Maggie prychnęła z niesmakiem, kręcąc z niedowierzaniem głową.
- A ty ciągle o tym? – dziewczyna roześmiała się gorzko. – Powiem ci coś, droga siostruniu: mama może gonić się z takimi mrzonkami. Nigdy nie wrócę do tego domu wariatów. A już na pewno nie z jej powodu.
Clarissa zacmokała z dezaprobatą, słysząc to.
- Nieraz ją przed tym ostrzegałam, wiesz? – zaczęła, kierując znużone spojrzenie na siostrę. – Mówiłam jej, że nigdy mnie nie posłuchasz, i że nigdy nie wrócisz do domu. Ale ona wciąż w to wierzyła. I pewnie dalej w to wierzy. – dodała nagle Clarissa. – Ale ja wiem, jaka naprawdę jesteś. Mama ma rację w jednym; że wciąż jest dla ciebie szansa. Problem tkwi jednak w tym, że ty sama w to już nie wierzysz.

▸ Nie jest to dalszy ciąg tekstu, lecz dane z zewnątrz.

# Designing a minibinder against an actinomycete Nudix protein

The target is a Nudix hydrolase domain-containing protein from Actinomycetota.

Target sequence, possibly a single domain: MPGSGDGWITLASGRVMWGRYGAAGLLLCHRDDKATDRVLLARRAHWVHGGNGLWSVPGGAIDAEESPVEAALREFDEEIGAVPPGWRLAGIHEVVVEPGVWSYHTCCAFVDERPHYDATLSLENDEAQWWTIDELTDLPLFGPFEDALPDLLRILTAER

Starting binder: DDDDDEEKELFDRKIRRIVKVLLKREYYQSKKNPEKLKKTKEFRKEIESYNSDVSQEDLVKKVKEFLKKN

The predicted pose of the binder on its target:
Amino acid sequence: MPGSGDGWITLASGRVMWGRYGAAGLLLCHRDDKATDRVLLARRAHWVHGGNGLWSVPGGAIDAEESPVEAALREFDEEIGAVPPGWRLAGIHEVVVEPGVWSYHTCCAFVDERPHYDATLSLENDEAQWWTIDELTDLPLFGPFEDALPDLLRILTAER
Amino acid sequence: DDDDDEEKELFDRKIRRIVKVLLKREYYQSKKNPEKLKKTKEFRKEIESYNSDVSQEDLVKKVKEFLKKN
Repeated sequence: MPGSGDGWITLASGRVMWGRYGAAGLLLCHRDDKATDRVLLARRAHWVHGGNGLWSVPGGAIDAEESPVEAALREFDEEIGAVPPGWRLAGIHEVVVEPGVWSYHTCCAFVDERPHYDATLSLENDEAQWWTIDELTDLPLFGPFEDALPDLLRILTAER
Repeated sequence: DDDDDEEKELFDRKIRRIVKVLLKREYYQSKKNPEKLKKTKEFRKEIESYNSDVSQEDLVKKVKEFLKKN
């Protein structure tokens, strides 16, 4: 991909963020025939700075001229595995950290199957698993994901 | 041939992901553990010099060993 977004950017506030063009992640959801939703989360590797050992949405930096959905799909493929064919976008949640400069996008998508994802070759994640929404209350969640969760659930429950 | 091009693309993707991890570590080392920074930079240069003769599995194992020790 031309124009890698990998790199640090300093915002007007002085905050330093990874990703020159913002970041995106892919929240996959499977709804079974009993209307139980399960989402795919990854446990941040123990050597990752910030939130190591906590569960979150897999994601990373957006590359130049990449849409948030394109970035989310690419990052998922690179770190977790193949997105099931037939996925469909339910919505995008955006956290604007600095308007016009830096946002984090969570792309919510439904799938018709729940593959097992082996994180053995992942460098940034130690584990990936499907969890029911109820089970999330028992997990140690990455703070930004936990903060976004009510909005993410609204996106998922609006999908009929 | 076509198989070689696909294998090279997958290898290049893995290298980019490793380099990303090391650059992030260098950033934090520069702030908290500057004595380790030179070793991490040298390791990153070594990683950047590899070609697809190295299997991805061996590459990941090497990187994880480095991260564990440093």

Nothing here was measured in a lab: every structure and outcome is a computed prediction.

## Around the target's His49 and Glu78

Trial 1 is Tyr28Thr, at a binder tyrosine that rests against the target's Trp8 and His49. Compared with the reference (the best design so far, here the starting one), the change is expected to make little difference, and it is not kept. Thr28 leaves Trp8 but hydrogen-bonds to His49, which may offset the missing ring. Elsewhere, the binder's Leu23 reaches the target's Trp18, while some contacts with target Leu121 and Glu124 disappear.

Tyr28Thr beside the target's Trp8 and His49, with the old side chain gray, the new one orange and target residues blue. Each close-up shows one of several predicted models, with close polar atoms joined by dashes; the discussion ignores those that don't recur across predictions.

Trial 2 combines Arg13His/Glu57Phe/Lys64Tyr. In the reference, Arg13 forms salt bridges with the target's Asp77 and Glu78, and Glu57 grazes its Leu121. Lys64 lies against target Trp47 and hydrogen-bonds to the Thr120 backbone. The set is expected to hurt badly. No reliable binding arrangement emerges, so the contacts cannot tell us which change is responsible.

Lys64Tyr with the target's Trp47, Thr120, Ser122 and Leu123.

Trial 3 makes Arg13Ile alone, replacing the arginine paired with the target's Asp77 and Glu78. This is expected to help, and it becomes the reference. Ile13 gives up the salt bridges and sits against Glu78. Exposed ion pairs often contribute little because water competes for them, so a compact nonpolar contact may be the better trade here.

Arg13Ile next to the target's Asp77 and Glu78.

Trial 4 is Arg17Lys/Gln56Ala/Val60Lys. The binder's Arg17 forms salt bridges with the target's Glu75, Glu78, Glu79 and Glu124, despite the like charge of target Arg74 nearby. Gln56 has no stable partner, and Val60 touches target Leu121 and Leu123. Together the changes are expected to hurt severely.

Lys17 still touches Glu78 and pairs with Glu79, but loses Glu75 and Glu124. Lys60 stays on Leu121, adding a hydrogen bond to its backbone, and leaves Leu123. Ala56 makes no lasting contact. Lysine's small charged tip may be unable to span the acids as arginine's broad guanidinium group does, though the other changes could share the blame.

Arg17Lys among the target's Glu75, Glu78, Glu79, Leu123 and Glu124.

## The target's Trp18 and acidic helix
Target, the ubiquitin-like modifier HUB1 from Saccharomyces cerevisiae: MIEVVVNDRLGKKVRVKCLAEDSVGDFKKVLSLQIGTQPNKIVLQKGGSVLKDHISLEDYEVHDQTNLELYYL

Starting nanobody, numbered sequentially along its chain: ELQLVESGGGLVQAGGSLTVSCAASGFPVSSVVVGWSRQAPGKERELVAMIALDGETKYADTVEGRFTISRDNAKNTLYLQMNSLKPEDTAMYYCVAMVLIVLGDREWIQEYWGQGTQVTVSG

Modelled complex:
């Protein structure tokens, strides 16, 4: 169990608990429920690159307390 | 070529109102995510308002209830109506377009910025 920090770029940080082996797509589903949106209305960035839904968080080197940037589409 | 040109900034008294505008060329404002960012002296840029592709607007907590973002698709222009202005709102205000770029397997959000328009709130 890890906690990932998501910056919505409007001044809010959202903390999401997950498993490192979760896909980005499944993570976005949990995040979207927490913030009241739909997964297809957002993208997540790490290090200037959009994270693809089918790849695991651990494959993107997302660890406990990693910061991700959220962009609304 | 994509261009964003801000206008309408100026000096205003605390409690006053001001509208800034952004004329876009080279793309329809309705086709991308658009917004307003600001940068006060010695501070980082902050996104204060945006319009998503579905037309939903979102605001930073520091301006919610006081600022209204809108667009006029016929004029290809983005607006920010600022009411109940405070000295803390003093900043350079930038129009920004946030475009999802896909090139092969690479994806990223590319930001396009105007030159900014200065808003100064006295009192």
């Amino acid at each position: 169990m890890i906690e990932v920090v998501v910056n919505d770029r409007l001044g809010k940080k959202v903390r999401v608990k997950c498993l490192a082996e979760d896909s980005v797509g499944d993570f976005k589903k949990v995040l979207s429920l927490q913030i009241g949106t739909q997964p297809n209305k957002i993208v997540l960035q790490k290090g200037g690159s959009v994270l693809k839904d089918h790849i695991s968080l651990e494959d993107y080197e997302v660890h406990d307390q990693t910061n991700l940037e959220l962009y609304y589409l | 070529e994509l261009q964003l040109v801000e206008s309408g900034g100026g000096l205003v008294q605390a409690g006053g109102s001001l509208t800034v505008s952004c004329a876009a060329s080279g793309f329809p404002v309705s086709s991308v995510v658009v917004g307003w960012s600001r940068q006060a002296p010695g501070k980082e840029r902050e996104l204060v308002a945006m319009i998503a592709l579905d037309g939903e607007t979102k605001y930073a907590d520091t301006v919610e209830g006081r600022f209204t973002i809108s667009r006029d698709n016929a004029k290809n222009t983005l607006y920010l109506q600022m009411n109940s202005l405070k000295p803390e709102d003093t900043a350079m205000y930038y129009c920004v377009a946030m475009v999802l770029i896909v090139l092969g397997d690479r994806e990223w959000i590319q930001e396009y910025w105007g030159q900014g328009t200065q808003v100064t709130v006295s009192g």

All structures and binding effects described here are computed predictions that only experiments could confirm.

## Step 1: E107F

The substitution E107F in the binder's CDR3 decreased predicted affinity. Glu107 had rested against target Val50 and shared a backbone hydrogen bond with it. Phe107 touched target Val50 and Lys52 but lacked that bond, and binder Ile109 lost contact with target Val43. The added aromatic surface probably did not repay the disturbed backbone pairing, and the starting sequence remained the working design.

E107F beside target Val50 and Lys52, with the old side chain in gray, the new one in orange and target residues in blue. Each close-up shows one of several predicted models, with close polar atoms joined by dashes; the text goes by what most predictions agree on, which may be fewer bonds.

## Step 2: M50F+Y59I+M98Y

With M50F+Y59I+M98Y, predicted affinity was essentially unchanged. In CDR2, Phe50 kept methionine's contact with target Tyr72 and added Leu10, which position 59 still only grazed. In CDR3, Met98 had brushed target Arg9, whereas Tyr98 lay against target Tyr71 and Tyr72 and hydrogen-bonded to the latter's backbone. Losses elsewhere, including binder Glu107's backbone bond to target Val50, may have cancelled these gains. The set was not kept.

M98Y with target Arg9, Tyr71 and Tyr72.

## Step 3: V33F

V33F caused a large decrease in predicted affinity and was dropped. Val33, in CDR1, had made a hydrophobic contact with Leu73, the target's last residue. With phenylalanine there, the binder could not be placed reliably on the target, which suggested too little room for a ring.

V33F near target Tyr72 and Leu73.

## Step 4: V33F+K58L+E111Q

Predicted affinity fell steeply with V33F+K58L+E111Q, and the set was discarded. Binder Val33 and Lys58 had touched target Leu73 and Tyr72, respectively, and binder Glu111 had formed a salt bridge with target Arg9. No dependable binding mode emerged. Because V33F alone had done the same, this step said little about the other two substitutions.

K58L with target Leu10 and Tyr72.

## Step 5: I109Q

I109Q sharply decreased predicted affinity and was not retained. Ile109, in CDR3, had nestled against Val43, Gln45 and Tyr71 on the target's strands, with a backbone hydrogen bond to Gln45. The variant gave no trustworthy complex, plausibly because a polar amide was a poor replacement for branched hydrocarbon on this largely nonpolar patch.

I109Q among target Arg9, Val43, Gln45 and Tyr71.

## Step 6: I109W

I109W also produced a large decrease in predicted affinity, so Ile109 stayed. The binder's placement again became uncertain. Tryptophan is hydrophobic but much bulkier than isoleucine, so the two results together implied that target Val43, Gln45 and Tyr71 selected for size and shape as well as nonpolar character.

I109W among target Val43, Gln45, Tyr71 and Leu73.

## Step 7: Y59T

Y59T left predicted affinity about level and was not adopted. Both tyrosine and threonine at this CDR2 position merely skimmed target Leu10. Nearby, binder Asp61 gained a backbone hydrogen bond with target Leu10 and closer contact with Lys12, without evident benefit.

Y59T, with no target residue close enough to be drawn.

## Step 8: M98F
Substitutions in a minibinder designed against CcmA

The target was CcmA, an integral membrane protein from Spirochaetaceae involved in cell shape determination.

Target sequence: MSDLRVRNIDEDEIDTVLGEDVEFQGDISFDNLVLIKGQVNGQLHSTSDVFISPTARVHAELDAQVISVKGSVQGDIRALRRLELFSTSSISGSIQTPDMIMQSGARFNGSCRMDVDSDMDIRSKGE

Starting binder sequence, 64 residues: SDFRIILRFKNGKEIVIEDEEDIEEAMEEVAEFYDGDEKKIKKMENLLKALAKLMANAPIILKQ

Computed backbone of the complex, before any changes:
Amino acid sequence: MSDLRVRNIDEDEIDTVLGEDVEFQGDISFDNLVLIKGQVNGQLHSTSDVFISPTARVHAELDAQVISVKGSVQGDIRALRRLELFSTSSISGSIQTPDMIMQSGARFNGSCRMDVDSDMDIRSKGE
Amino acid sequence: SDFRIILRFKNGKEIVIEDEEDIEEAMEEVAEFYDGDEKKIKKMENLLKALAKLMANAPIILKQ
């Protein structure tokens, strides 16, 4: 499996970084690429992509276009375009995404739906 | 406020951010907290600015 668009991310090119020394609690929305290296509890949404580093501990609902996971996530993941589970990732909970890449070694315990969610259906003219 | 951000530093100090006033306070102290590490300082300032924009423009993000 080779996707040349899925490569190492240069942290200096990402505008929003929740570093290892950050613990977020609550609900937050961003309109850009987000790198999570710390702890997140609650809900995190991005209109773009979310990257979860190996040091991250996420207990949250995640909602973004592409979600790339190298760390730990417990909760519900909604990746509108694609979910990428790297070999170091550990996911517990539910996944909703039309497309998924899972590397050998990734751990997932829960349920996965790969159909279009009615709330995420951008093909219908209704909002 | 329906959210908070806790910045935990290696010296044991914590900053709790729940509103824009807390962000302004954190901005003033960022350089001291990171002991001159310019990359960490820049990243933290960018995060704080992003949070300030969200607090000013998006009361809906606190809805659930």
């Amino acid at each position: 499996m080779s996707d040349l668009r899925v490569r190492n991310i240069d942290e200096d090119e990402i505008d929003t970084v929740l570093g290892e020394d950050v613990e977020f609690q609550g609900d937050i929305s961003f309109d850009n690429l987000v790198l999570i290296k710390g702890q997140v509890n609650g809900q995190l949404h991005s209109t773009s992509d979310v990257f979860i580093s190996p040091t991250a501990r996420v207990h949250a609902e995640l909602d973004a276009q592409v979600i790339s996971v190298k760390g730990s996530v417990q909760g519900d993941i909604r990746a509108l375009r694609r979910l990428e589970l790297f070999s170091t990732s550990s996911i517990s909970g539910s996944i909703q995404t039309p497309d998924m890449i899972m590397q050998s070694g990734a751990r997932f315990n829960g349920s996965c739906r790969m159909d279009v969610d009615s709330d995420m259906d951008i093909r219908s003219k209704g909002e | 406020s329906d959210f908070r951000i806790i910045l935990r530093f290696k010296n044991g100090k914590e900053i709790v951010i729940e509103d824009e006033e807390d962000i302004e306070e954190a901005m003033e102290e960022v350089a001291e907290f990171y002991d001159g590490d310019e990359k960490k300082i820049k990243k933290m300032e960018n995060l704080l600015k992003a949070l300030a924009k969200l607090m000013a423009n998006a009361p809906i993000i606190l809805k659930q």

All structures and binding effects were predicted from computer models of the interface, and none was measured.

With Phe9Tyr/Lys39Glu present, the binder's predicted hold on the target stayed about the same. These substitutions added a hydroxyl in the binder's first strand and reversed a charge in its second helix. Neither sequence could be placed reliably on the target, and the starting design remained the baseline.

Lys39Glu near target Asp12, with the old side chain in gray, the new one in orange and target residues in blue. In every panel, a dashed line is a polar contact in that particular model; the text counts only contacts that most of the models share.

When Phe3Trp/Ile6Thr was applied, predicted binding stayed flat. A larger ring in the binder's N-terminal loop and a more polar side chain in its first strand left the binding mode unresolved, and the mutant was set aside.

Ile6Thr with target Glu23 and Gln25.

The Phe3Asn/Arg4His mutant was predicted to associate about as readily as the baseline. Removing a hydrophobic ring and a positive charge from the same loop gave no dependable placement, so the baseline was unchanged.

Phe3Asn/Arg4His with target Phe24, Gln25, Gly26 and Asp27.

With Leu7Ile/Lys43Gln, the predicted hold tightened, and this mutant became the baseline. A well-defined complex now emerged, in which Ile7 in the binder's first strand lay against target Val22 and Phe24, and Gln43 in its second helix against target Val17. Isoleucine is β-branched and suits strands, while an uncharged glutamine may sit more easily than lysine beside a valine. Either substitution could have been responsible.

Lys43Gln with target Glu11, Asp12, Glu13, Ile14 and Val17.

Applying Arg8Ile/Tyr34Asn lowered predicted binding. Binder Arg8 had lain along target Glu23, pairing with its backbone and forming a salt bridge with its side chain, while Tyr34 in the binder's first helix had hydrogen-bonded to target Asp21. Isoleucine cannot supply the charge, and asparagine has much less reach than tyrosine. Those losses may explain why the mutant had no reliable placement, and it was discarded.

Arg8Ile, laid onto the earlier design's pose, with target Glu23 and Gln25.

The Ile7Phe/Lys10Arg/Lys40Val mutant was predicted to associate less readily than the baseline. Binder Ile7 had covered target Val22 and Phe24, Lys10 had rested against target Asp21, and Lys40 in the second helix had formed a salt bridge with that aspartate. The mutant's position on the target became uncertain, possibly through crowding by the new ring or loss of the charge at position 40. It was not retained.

- Ja już otrzymałam od życia szansę. I właśnie ją wykorzystuję. – Clarissa aż się roześmiała, słysząc te słowa.
- Ty chyba sobie ze mnie kpisz, prawda? – zaszydziła, taksując młodszą siostrę zimnym spojrzeniem. – Udawanie wieszczki to według ciebie szczyt twoich ambicji? Dlaczego tu właściwie przyjechałaś, co? Czyżby ten twój gieroj Stanley cię do tego namówił? Co chce stąd zabrać? Tego chłopaka z deformacją rąk? A może bliźniaczki?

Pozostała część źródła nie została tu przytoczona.